→ **DIRECTIONS**
From the line with "Tyr99 packs on" to the line with "Heavy Arg54 and", retype each line exactly as it stands in the records below, but skip the pictures.

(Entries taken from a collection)
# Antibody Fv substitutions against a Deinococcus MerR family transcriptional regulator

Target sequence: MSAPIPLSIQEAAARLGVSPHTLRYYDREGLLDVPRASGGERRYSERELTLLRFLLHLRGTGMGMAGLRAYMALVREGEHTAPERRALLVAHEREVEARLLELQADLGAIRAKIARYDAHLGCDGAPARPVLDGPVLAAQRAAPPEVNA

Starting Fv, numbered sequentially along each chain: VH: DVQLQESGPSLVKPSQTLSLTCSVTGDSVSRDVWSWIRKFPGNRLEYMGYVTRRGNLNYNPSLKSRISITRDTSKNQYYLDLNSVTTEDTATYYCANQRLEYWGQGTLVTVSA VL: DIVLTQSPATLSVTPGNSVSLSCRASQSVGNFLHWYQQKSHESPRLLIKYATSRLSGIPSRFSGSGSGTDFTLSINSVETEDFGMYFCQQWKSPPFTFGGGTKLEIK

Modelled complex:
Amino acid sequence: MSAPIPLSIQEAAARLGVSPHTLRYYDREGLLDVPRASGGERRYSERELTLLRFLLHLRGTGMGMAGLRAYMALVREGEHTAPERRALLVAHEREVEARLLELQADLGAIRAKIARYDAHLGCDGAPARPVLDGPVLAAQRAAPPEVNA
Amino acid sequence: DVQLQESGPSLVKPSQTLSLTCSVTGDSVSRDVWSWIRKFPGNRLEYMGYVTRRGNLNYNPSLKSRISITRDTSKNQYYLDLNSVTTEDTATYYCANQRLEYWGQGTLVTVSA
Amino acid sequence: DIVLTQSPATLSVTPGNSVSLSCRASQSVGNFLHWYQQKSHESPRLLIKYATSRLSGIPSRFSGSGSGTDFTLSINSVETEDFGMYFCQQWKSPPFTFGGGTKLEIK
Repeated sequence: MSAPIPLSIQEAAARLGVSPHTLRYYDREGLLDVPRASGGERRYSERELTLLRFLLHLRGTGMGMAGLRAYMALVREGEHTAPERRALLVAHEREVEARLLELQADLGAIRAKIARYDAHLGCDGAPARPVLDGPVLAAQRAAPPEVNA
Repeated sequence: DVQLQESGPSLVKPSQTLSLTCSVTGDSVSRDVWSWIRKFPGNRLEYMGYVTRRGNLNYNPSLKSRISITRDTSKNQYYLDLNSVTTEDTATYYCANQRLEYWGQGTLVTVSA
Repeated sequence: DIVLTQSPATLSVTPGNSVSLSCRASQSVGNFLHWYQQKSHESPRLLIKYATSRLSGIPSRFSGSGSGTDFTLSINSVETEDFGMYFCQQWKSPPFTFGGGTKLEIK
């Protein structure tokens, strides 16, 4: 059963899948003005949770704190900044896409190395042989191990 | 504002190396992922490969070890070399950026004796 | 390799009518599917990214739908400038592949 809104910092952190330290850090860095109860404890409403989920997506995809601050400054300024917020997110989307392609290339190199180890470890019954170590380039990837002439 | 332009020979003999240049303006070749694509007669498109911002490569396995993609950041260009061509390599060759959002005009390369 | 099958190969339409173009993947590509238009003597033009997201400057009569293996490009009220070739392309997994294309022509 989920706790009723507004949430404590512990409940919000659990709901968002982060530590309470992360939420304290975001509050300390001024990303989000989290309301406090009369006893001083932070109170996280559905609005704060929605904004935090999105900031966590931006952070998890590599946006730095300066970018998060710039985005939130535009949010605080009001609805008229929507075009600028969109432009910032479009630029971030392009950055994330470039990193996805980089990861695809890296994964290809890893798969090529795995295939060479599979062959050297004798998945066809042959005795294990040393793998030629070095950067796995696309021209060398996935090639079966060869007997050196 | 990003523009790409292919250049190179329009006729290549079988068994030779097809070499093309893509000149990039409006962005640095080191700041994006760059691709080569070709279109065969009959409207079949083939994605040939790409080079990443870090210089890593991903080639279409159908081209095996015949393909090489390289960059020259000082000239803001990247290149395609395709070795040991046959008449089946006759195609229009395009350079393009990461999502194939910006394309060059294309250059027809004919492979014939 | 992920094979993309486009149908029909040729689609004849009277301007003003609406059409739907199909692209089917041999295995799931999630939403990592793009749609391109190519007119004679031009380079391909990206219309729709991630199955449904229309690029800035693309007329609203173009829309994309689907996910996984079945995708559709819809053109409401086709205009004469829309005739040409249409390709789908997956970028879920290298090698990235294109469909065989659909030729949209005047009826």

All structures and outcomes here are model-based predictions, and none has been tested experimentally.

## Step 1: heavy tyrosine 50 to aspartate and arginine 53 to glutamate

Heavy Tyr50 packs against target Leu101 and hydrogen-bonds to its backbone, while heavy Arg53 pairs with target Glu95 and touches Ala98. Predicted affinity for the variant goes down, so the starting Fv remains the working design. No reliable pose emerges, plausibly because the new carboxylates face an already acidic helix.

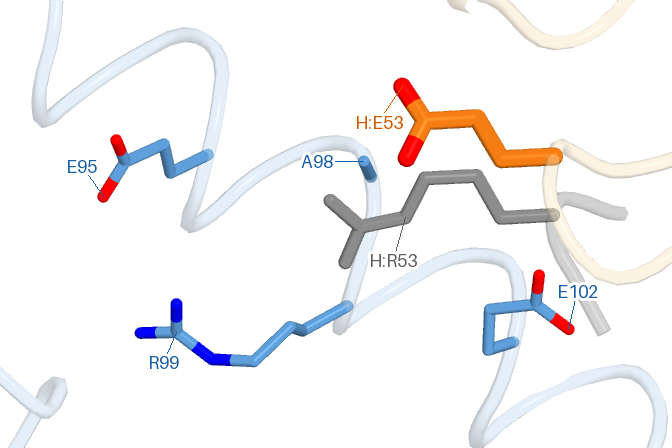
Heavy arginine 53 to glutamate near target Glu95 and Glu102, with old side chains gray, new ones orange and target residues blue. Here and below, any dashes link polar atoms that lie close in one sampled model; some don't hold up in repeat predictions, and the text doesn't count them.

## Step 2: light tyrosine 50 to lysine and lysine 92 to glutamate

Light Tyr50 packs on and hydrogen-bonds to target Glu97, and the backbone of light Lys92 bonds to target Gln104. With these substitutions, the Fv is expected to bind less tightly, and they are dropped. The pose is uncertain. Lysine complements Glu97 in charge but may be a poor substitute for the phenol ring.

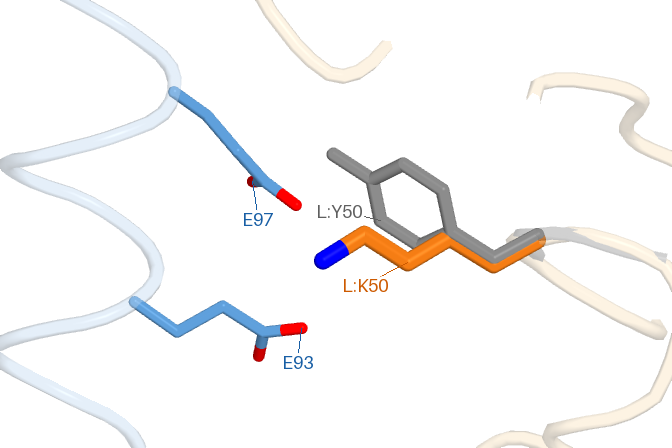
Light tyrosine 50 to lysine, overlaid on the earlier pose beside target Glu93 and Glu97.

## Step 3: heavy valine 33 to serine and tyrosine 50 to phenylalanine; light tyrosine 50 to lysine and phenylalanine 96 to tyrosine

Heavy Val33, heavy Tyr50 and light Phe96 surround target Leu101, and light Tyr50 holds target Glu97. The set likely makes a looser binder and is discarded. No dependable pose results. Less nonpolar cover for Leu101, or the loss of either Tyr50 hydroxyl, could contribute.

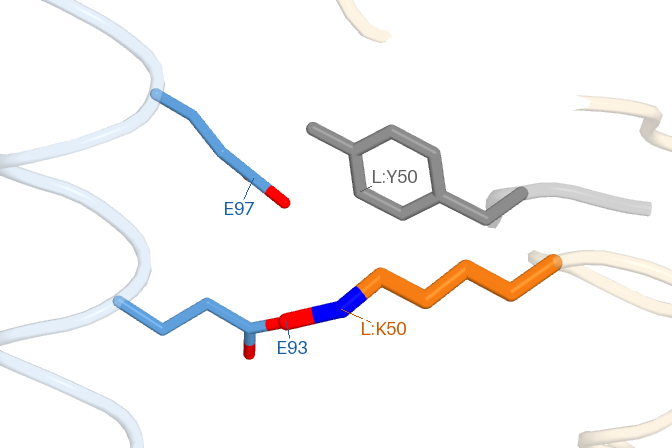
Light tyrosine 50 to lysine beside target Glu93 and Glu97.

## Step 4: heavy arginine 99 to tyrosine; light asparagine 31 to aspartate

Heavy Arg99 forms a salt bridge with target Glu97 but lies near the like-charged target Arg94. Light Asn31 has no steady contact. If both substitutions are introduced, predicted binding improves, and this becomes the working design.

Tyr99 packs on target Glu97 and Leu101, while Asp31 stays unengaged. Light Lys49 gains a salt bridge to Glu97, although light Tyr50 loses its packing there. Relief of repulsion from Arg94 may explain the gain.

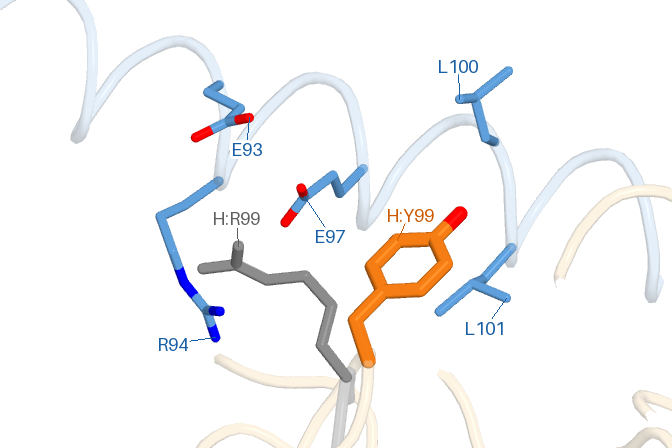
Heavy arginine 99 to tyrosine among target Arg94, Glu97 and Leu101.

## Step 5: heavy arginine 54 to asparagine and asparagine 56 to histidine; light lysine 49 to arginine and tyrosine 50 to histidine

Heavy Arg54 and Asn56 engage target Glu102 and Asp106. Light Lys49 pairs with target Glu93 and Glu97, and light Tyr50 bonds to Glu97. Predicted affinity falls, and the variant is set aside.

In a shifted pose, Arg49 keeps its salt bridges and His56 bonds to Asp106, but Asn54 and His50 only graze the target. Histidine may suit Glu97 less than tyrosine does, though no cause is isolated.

→ **EXERCISE RESULT**
Tyr99 packs on target Glu97 and Leu101, while Asp31 stays unengaged. Light Lys49 gains a salt bridge to Glu97, although light Tyr50 loses its packing there. Relief of repulsion from Arg94 may explain the gain.

Heavy arginine 99 to tyrosine among target Arg94, Glu97 and Leu101.

## Step 5: heavy arginine 54 to asparagine and asparagine 56 to histidine; light lysine 49 to arginine and tyrosine 50 to histidine

Heavy Arg54 and Asn56 engage target Glu102 and Asp106. Light Lys49 pairs with target Glu93 and Glu97, and light Tyr50 bonds to Glu97. Predicted affinity falls, and the variant is set aside.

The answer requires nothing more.